Requirement: If a line in the data below contains "only", copy it.

Study material:
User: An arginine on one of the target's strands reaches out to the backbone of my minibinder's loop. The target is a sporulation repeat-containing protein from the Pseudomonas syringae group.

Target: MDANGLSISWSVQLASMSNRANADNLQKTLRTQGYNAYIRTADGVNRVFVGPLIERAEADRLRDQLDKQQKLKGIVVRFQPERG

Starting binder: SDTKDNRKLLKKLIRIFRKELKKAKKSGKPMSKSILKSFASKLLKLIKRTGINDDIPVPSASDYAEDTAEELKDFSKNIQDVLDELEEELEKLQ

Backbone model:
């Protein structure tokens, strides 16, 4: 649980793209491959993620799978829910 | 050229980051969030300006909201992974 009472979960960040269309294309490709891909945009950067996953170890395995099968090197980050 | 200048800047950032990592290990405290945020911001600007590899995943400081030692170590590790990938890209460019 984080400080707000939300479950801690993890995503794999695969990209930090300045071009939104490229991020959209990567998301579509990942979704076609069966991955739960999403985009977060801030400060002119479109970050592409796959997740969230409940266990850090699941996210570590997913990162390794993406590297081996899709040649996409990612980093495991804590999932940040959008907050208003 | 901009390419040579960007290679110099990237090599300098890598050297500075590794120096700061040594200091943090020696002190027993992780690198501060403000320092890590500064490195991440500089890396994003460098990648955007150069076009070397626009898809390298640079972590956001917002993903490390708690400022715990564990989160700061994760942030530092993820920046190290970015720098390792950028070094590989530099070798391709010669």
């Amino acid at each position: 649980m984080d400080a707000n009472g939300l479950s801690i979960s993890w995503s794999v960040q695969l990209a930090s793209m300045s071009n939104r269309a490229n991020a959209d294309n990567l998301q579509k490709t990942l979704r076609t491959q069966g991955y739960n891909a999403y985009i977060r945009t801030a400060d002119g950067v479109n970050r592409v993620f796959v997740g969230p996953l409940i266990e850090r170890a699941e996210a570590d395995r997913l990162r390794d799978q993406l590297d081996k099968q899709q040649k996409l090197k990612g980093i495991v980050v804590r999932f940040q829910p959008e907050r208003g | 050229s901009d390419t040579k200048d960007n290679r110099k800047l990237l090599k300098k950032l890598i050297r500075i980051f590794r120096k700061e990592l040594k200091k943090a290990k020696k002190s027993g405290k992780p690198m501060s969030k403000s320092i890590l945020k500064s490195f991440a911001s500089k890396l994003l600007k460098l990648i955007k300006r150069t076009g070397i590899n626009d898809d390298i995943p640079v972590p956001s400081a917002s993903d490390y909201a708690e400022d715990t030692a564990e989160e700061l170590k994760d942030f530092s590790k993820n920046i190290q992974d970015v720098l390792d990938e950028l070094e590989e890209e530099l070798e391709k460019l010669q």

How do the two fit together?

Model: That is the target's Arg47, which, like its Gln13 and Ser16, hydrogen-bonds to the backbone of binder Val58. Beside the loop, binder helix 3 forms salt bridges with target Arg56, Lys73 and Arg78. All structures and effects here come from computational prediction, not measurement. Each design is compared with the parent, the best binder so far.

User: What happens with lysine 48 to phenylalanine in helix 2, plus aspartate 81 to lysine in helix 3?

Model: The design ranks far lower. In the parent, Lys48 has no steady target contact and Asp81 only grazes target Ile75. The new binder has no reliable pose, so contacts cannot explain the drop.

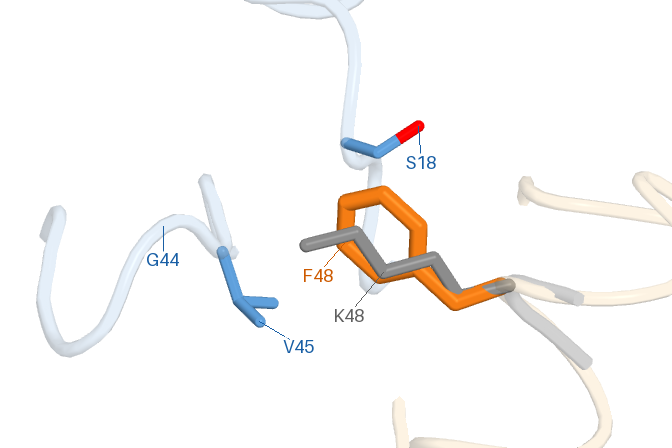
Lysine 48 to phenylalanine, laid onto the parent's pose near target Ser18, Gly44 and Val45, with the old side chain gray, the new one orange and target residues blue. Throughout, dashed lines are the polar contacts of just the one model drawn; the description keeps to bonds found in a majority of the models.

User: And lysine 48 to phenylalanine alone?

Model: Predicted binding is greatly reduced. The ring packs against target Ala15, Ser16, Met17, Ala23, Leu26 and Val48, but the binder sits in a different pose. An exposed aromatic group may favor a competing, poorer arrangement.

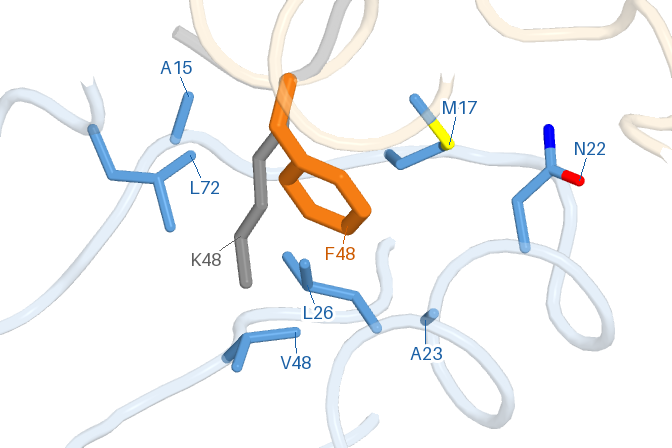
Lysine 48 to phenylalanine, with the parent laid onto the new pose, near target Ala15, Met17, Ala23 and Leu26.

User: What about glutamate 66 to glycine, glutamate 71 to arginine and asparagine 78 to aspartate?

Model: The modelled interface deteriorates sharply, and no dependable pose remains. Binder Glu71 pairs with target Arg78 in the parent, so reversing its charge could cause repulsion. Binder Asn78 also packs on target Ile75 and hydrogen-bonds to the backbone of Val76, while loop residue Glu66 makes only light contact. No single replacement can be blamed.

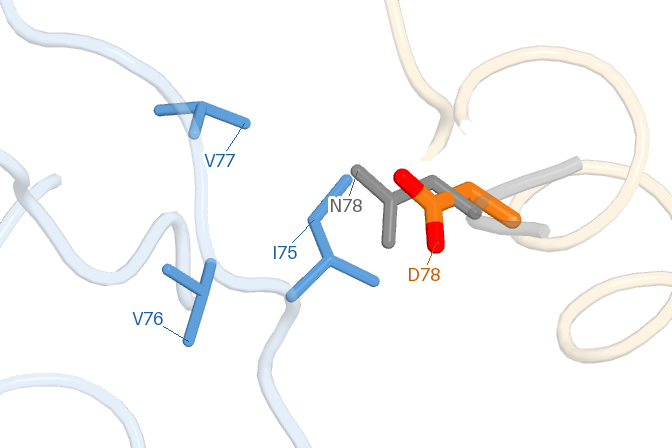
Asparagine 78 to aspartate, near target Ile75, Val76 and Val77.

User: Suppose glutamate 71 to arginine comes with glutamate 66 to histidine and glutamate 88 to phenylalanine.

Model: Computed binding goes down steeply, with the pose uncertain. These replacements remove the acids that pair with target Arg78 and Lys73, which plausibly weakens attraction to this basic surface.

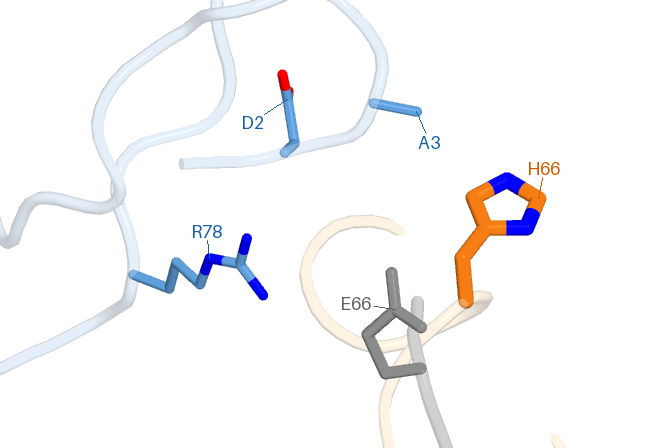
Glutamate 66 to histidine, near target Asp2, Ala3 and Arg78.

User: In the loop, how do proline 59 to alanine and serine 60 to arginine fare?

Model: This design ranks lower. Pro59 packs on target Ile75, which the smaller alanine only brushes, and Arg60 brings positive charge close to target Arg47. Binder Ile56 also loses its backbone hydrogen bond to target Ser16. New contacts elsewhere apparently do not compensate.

The answer:
Model: The design ranks far lower. In the parent, Lys48 has no steady target contact and Asp81 only grazes target Ile75. The new binder has no reliable pose, so contacts cannot explain the drop.
Model: The modelled interface deteriorates sharply, and no dependable pose remains. Binder Glu71 pairs with target Arg78 in the parent, so reversing its charge could cause repulsion. Binder Asn78 also packs on target Ile75 and hydrogen-bonds to the backbone of Val76, while loop residue Glu66 makes only light contact. No single replacement can be blamed.
Model: This design ranks lower. Pro59 packs on target Ile75, which the smaller alanine only brushes, and Arg60 brings positive charge close to target Arg47. Binder Ile56 also loses its backbone hydrogen bond to target Ser16. New contacts elsewhere apparently do not compensate.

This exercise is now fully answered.